### Material for the task ###

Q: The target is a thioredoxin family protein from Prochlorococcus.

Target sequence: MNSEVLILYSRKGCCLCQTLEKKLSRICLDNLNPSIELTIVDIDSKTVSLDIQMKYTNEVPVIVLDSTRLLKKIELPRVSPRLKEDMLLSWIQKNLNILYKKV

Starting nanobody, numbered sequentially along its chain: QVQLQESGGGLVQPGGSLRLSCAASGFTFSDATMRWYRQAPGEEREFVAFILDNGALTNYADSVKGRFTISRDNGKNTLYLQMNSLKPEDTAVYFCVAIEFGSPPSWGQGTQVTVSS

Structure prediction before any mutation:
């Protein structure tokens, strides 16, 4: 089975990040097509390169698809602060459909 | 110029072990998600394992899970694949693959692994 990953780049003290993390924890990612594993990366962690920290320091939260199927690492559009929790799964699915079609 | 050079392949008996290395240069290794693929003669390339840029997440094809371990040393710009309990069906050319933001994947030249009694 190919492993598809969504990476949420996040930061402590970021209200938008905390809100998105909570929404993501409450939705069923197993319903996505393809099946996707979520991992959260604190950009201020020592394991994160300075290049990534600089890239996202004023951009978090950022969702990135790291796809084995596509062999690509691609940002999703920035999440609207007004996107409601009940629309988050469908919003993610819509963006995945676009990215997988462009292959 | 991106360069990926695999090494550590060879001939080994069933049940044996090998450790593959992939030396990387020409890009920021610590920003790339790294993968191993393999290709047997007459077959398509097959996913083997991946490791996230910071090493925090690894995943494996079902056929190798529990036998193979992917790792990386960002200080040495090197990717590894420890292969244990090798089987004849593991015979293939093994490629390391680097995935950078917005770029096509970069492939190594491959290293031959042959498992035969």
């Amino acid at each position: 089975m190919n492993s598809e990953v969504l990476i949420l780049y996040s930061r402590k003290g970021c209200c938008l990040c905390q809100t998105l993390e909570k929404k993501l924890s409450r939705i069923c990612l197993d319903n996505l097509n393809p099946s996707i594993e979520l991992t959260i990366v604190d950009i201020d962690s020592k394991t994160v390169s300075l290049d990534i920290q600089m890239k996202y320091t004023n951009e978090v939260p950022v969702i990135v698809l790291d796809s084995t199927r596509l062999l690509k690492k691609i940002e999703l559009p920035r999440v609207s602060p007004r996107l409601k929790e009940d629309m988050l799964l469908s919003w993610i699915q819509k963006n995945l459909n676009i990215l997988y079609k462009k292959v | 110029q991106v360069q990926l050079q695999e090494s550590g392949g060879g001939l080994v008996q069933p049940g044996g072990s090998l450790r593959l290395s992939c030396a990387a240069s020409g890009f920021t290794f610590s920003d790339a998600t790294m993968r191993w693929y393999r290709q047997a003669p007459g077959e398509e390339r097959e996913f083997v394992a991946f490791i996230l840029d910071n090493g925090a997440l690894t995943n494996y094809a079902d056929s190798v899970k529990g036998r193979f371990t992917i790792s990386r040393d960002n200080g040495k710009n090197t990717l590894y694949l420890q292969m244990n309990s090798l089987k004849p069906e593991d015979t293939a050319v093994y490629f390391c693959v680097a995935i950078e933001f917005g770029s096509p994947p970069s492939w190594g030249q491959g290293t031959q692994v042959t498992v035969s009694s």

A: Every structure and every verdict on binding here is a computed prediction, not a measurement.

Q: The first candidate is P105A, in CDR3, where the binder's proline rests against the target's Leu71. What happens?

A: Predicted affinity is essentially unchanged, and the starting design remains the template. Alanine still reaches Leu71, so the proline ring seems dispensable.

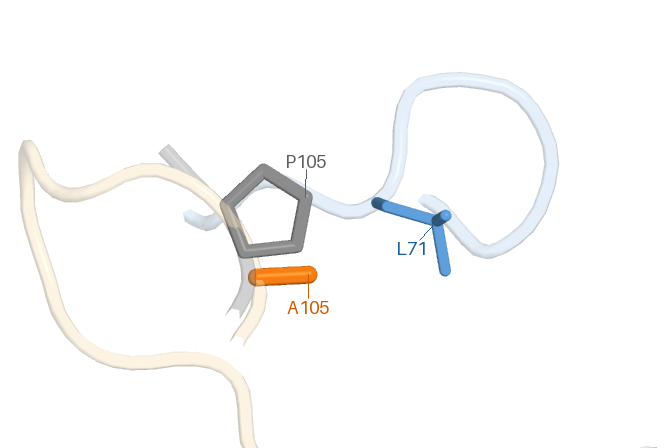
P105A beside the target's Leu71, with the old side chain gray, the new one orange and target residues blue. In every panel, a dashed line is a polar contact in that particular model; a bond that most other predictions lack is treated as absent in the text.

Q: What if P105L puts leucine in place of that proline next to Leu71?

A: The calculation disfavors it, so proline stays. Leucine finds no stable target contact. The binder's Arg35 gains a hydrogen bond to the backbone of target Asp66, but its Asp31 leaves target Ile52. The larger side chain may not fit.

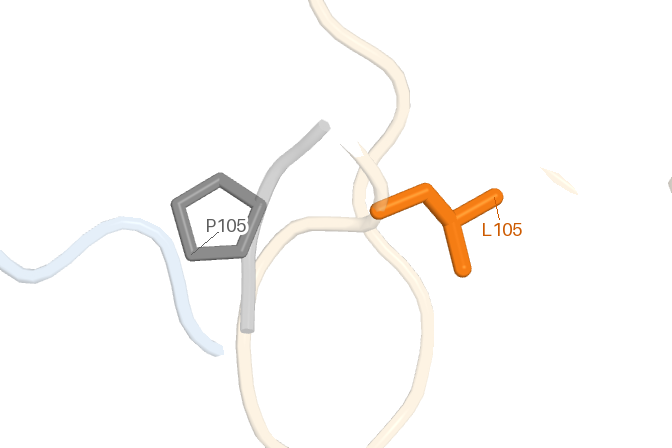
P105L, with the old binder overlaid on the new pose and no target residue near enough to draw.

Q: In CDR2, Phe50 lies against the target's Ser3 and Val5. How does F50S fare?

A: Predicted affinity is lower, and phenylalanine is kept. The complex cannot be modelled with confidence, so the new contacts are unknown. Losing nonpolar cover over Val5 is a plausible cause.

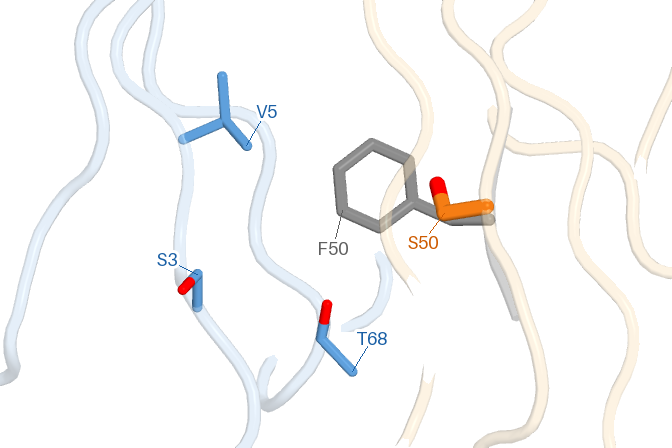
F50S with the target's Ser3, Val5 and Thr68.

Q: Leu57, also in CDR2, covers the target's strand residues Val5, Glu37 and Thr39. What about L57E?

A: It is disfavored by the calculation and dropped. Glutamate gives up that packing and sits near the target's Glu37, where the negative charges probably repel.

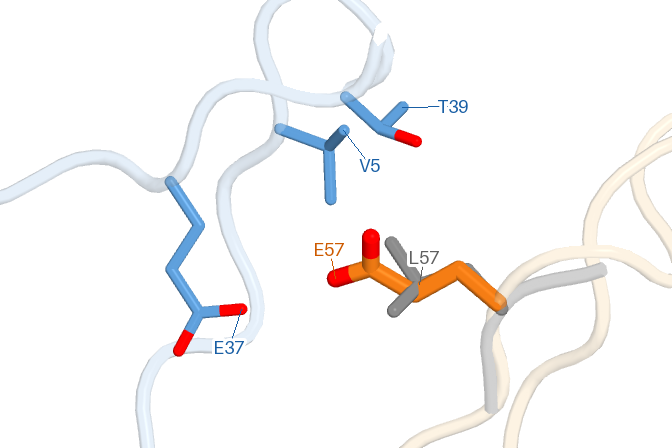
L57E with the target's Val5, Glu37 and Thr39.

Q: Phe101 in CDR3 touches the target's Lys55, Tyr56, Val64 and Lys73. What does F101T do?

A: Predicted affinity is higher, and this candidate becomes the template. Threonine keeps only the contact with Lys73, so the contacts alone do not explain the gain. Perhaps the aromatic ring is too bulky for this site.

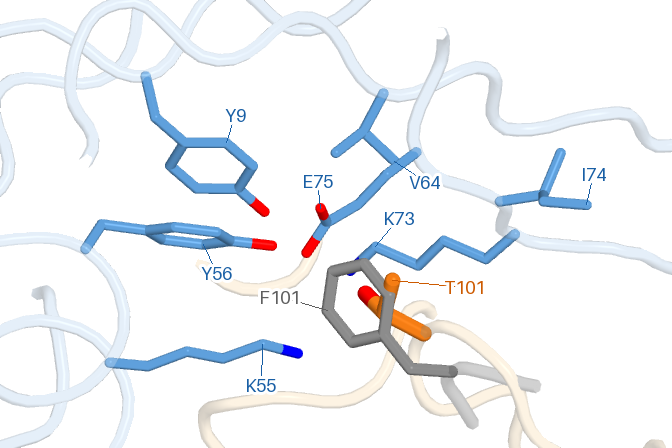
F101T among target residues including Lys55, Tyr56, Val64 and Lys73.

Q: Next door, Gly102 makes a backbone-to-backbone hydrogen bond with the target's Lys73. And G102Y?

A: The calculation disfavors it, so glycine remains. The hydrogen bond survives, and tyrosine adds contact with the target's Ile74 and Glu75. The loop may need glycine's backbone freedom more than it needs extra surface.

###

● **Your objective**
From the entries above, pull out each line that includes "every".

● **Answer area**
A: Every structure and every verdict on binding here is a computed prediction, not a measurement.
P105A beside the target's Leu71, with the old side chain gray, the new one orange and target residues blue. In every panel, a dashed line is a polar contact in that particular model; a bond that most other predictions lack is treated as absent in the text.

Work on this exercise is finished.